ELISAs would be easier without having to deal with secondary antibodies. Image from http://en.wikipedia.org/wiki/File:ELISA.jpg
Imagine being able to do your Western blots, ELISAs and immunohistochemical reactions without fiddling around with finicky secondary antibodies. How cool would that be? In a paper recently out in the Journal of the American Chemical Society, researchers have come up with a new molecule that can detect proteins without relying on secondary antibodies. “This will greatly move the protein detection forward, impacting a variety of fields, such as biosensing and diagnostics, anything related to protein detections,” says Dan Luo of Cornell University who spearheaded the work.
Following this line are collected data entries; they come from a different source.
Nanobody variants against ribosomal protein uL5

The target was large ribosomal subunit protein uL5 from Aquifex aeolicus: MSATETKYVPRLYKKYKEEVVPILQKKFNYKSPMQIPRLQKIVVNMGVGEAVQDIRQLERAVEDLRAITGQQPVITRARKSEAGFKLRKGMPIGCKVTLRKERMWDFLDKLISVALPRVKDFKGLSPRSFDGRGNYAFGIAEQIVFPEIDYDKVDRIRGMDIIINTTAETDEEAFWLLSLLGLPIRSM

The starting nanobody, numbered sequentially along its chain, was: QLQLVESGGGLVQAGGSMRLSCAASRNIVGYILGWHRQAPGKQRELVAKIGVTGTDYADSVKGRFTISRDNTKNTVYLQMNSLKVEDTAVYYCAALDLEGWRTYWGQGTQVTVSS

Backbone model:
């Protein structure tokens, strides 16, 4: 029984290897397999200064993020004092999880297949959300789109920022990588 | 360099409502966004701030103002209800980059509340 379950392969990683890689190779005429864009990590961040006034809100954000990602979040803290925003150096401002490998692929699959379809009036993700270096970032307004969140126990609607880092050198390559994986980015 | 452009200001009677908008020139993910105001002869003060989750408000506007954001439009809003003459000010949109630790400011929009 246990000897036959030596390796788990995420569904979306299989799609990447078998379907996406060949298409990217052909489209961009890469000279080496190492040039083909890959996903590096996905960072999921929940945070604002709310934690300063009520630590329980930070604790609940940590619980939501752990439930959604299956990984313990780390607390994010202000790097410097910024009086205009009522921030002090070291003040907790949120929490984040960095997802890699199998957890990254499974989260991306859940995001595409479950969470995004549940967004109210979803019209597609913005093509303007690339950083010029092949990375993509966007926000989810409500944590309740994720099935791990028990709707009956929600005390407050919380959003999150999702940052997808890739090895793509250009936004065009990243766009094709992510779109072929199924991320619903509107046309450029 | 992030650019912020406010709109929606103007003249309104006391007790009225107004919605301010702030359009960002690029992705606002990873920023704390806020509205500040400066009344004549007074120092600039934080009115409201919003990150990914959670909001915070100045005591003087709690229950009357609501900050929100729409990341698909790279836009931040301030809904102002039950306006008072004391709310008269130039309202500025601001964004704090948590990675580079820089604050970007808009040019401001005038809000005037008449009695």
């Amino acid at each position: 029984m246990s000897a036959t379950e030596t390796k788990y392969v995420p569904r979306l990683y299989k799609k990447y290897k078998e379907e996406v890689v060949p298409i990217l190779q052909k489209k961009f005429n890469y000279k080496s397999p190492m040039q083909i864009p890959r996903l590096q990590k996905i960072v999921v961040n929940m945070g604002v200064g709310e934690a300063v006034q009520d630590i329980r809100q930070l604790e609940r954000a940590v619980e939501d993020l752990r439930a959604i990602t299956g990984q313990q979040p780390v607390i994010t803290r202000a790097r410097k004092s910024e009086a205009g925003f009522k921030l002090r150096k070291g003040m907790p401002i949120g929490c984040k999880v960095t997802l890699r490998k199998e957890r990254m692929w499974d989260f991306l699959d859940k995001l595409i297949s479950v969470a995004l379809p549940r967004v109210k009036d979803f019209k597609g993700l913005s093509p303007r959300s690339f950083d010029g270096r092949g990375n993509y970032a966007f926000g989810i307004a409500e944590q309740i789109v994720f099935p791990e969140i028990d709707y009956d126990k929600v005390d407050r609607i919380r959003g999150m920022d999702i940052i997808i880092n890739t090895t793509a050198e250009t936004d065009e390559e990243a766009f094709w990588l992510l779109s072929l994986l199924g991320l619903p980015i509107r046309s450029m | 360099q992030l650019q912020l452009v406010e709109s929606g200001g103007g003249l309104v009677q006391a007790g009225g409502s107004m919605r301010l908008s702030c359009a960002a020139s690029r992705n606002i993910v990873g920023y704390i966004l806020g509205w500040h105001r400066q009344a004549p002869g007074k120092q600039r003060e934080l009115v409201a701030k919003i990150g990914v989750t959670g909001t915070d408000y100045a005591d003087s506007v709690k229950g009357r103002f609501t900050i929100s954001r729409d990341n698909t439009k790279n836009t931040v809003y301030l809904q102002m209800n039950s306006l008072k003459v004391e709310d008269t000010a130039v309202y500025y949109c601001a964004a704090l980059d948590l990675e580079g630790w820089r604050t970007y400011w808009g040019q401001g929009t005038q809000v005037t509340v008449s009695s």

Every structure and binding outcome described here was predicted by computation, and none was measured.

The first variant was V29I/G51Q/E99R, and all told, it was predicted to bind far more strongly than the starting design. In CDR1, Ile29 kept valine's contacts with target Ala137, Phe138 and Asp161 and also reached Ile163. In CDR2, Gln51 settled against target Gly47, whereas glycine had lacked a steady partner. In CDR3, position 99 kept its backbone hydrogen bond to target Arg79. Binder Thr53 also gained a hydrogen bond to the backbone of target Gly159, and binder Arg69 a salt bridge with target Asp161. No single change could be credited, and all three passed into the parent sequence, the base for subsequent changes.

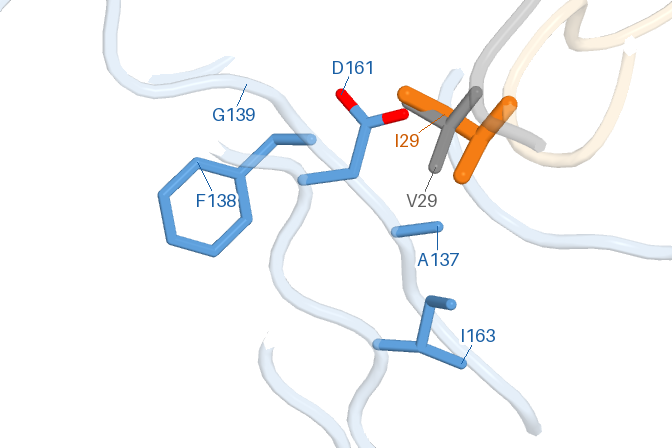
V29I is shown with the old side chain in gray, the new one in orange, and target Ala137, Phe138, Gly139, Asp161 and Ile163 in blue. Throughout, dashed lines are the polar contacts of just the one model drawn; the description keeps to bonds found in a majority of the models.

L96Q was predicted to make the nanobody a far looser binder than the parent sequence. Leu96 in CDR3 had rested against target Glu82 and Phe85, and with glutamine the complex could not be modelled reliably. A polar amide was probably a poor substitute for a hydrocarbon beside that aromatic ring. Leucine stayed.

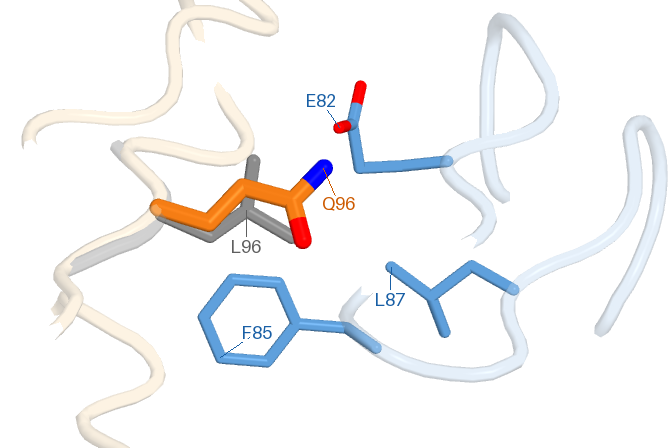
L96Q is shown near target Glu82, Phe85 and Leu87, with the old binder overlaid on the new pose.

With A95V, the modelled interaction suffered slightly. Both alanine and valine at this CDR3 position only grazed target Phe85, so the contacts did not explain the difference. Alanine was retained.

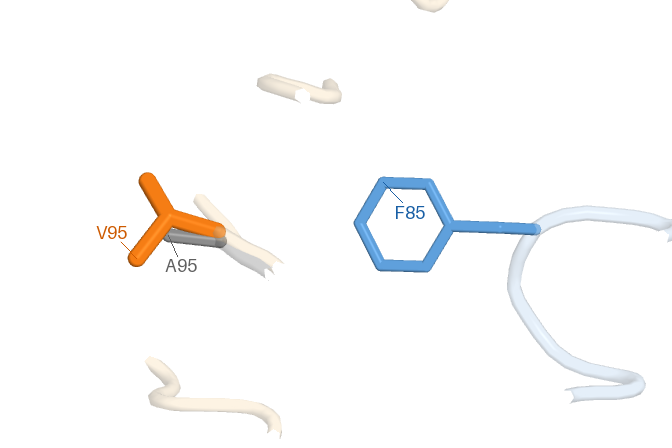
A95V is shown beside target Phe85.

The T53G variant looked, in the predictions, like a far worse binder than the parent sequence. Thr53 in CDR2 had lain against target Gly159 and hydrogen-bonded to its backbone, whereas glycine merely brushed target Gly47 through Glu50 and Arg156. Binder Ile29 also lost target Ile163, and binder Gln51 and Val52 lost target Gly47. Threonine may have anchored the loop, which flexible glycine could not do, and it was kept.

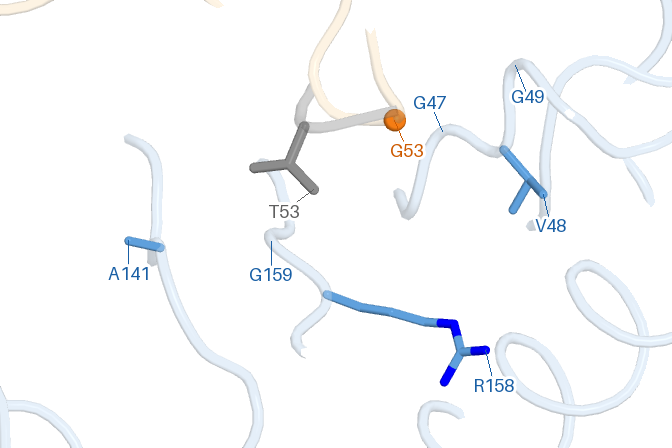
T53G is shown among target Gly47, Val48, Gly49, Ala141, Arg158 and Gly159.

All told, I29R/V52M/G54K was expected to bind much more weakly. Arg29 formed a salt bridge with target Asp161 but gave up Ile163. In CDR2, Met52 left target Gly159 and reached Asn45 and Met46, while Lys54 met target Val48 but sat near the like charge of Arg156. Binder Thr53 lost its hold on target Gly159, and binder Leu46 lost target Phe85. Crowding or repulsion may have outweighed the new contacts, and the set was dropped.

The molecule, which Luo and colleagues call the universal adaptor, has two parts to it: an antibody-binding component and a DNA tag. The antibody component is derived from an engineered variant of protein A, which binds to most types of IgG primary antibodies. The DNA tag can hybridize to DNA-modified reporter molecules that give off signals, such as DNA nanobarcodes, quantum dots and enzymes.
When the universal adaptor is used with an IgG primary antibody in an experiment, the antibody component of the adaptor latches onto the primary antibody. The DNA tag attaches to a chosen reporter molecule, such as horseradish peroxidase, and labels the primary antibody.
There are two main benefits to the universal adaptor, says Luo. First, researchers are no longer limited to the relatively few commercially available primary and secondary antibody pairs. They can also use several primary antibodies in their experiments, throw in the universal adaptor, and use a variety of reporter molecules to get multiplexed detection without having to worry about secondary antibodies inadvertently crossreacting with the wrong primary antibody. The second benefit is that the DNA portion of the hybrid molecule lends itself to amplification, which means signals from experiments can be turned up for easier detection.